*** Opening of LISTED ENTRIES ***

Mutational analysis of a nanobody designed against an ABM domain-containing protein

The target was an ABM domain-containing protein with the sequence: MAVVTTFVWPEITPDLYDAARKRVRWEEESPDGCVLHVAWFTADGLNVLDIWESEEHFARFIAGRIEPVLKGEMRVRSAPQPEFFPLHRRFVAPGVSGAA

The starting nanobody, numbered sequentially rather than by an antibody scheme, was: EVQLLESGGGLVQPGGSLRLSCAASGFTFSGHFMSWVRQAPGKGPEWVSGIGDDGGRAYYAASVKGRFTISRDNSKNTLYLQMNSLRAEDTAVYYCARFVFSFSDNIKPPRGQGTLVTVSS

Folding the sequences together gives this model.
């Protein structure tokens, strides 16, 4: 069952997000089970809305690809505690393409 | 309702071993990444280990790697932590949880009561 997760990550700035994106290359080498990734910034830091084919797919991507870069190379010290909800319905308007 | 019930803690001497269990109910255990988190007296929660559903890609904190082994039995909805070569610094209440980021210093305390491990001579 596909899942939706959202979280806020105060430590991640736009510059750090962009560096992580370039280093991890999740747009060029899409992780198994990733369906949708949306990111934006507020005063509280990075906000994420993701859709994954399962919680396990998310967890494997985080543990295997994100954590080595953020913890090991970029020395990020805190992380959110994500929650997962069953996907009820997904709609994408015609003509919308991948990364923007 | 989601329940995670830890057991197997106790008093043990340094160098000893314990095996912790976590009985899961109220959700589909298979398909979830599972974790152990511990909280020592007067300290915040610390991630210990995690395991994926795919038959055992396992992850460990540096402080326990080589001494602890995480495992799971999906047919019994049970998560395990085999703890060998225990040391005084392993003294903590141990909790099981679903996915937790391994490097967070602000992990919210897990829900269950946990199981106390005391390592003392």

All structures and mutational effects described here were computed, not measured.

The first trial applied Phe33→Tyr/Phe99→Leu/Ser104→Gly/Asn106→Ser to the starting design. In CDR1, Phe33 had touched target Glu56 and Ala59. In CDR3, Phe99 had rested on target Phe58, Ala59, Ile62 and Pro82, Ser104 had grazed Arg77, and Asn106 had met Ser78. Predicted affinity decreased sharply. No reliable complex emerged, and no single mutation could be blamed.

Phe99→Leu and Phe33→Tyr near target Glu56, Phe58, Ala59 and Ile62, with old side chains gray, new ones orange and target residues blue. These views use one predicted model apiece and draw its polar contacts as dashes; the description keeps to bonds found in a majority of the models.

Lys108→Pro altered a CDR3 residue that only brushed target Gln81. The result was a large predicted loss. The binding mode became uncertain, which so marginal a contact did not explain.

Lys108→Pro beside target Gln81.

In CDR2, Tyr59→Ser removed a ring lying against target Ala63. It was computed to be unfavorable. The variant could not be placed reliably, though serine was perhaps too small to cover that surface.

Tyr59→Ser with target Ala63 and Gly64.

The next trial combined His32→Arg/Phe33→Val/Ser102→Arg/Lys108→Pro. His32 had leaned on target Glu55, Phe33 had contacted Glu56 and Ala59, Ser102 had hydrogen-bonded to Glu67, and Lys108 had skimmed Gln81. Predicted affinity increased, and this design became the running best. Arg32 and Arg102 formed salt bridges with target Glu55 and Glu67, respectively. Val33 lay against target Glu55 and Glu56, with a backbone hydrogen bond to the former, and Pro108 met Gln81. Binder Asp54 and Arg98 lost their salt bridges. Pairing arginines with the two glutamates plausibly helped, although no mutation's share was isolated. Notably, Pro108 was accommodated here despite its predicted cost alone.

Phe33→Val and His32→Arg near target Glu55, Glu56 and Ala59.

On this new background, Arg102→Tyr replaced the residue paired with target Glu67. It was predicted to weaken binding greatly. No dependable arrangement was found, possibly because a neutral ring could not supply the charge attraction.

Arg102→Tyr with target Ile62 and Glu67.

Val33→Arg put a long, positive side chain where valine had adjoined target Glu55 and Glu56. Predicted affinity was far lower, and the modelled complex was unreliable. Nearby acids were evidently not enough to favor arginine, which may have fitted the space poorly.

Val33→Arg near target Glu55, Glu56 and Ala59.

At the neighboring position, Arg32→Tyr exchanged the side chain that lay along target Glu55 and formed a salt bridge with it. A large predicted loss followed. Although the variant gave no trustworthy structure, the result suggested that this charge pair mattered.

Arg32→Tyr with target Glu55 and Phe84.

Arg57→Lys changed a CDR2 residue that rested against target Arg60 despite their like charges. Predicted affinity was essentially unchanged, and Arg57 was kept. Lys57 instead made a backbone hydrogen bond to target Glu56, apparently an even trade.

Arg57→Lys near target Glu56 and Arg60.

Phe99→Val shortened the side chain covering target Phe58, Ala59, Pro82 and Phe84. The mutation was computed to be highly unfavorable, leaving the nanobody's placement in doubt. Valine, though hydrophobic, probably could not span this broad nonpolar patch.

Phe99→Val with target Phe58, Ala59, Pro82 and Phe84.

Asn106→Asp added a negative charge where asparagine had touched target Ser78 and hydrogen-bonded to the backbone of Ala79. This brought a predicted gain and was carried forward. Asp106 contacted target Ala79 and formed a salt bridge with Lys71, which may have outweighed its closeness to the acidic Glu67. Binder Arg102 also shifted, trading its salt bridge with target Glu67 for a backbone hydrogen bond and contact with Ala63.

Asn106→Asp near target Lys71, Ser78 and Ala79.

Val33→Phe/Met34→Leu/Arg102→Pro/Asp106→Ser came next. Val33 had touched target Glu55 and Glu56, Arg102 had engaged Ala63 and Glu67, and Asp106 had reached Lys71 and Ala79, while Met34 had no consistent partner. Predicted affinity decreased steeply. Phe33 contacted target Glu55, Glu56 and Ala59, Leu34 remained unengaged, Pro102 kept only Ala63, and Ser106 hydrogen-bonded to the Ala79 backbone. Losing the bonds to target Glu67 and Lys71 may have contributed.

*** Close of LISTED ENTRIES ***

Please retype the top of the data exactly, down to and including the line that holds "The starting nanobody, numbered", and nothing further.

Mutational analysis of a nanobody designed against an ABM domain-containing protein

The target was an ABM domain-containing protein with the sequence: MAVVTTFVWPEITPDLYDAARKRVRWEEESPDGCVLHVAWFTADGLNVLDIWESEEHFARFIAGRIEPVLKGEMRVRSAPQPEFFPLHRRFVAPGVSGAA

The starting nanobody, numbered sequentially rather than by an antibody scheme, was: EVQLLESGGGLVQPGGSLRLSCAASGFTFSGHFMSWVRQAPGKGPEWVSGIGDDGGRAYYAASVKGRFTISRDNSKNTLYLQMNSLRAEDTAVYYCARFVFSFSDNIKPPRGQGTLVTVSS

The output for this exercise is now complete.